Un enorme alijo de armas fue encontrado en la Universidad Nacional Autónoma de Nicaragua (UNAN) cuando el gobierno sandinista lanzó una ofensiva contra terroristas armados de derecha durante el fin de semana.

El alijo incluía equipo para fabricar bombas y otras armas, ya que los que ocupaban la universidad confirmaron su determinación de derrocar al gobierno democráticamente elegido del presidente Daniel Ortega.

Hoy, las fuerzas del gobierno se movilizaron para desmantelar las barricadas en Masaya, que ha sido uno de los centros de las protestas antigubernamentales.
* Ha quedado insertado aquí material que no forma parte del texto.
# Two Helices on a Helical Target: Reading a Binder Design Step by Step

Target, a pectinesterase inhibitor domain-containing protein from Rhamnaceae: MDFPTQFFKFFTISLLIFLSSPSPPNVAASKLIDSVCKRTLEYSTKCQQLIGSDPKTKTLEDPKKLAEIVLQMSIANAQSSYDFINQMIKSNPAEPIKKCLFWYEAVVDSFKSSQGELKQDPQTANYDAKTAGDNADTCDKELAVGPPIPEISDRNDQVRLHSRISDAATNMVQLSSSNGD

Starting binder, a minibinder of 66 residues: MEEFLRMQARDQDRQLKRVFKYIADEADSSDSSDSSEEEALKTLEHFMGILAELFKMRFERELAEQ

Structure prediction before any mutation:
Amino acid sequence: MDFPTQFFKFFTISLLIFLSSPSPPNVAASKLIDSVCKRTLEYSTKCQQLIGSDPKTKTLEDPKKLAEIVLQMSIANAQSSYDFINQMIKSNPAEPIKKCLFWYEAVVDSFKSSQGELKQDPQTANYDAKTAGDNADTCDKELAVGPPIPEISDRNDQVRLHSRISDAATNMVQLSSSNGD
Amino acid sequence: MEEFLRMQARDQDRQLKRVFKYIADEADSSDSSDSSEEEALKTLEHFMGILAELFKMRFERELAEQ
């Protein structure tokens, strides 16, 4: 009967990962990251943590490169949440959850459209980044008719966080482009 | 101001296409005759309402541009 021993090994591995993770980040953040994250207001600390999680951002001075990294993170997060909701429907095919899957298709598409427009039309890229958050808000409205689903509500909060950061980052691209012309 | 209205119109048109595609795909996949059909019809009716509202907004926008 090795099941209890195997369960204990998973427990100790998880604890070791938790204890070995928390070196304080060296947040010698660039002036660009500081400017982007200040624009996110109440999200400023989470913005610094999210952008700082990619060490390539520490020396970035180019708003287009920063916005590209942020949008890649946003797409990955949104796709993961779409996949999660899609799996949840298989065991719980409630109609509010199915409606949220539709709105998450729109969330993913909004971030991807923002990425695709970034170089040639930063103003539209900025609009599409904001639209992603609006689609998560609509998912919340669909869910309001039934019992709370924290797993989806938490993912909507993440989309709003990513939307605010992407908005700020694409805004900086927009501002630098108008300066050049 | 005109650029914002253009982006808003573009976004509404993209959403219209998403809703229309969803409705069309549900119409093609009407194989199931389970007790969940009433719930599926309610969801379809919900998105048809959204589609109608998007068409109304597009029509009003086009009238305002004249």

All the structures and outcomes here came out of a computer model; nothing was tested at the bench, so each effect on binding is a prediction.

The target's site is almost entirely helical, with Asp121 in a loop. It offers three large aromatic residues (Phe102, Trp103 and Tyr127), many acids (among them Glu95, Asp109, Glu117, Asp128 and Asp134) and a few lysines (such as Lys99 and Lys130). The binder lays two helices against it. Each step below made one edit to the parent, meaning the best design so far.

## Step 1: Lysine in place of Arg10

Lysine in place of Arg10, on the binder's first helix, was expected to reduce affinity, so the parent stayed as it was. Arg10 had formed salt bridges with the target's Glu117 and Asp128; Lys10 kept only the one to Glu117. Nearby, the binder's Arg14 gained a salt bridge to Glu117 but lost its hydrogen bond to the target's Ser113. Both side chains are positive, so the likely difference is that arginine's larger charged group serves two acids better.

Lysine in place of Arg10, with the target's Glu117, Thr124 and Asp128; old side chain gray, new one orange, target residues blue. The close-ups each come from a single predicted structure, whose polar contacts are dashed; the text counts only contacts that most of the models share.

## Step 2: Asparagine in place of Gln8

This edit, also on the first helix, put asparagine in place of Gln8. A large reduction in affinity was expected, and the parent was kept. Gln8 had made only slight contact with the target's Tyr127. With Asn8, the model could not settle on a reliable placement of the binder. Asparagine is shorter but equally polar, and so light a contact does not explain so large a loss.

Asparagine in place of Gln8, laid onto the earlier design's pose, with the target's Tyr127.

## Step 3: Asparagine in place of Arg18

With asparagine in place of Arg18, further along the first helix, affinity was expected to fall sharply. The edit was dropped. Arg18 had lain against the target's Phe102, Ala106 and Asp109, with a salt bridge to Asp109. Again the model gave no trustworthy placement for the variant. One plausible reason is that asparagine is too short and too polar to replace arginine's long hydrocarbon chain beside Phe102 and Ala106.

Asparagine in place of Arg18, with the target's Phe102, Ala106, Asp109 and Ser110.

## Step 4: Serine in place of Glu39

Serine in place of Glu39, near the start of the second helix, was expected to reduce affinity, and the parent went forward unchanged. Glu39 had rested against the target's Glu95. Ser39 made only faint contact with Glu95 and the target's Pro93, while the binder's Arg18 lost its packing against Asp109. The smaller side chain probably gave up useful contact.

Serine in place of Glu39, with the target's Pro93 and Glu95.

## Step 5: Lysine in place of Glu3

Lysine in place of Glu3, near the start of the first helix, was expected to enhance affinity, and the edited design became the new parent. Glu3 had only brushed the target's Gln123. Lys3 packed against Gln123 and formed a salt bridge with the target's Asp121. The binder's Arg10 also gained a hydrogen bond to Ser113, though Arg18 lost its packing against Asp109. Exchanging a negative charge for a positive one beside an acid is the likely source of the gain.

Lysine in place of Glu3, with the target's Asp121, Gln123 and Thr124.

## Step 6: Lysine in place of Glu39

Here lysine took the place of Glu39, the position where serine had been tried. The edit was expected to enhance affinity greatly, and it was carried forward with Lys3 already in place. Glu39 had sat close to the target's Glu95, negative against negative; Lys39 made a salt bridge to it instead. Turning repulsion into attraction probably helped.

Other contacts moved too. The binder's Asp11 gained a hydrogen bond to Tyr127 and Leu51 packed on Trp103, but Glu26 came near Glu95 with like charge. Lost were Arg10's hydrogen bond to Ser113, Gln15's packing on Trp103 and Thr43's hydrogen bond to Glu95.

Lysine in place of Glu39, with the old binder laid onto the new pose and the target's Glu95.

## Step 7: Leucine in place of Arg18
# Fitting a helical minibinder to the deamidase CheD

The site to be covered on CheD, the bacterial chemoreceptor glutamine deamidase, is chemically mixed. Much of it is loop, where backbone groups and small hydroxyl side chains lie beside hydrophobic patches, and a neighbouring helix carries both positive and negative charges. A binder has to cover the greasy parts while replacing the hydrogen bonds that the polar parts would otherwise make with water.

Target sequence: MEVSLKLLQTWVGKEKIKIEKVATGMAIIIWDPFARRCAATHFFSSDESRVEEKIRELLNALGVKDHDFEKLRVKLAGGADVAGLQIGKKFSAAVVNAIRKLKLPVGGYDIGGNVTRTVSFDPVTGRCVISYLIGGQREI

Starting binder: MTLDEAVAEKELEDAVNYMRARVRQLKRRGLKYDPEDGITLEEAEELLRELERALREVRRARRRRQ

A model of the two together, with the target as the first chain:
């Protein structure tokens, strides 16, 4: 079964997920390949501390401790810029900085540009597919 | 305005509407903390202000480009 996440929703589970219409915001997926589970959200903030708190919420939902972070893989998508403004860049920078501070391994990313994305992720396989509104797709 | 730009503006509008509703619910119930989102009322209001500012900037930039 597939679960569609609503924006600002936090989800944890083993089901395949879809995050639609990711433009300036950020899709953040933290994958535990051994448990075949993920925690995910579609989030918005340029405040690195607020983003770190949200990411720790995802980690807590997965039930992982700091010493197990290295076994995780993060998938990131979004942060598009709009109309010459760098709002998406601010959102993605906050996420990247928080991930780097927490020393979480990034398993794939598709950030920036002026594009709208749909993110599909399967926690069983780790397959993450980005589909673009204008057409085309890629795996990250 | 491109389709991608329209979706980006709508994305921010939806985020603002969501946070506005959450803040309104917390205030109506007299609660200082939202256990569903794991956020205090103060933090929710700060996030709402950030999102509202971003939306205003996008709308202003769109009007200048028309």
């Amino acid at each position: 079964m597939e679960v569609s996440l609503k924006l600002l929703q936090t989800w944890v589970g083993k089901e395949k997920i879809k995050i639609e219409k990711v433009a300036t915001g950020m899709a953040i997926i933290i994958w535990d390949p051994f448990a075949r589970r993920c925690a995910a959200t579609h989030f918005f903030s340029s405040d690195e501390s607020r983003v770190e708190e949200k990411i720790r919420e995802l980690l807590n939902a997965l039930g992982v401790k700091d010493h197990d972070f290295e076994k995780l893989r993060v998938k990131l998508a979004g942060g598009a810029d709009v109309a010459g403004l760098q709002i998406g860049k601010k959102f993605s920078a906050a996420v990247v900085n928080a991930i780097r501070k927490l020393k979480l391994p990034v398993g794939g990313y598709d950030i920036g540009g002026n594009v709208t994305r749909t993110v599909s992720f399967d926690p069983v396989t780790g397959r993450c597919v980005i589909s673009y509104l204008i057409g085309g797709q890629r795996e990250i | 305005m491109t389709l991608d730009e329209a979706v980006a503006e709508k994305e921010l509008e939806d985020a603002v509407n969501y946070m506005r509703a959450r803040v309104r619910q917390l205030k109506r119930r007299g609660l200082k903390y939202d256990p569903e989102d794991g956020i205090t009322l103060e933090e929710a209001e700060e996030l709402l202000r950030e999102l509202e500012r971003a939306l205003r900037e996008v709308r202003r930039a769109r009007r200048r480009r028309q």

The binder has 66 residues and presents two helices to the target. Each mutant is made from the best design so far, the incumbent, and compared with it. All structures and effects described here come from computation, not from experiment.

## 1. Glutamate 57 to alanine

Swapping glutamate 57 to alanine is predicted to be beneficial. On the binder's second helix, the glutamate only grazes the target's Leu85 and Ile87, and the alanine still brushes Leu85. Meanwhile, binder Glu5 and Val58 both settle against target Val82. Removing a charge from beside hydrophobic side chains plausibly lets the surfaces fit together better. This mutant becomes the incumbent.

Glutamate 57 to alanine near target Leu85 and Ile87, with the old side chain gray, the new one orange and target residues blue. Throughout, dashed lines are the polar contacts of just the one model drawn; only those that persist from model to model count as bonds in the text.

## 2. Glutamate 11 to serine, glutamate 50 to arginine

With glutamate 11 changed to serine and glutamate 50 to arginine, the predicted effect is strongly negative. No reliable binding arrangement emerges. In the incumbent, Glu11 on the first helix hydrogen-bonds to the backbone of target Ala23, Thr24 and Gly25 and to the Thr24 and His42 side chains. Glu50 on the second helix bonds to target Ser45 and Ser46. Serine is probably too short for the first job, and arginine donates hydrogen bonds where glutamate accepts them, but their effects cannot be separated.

La "Operación de limpieza" se produjo después de una ola de manifestaciones respaldadas por el gobierno para la paz en todo el país, muchas de las cuales fueron atacadas por grupos de oposición de derecha.

Las conversaciones de paz destinadas a resolver la crisis también fueron atacadas por los grupos opositores, que insisten en que el señor Ortega y el gobierno sandinista deben renunciar.

Un asedio en la universidad terminó ayer después de la intervención de la iglesia católica del país cuando se descubrió el escondite de armas.

Un residente de Masaya, que no quiso ser identificado, le dijo al Morning Star: "Hoy la policía está ingresando a Monimbo para tratar de deshacerse de las barricadas que han dominado nuestras vidas durante tres meses.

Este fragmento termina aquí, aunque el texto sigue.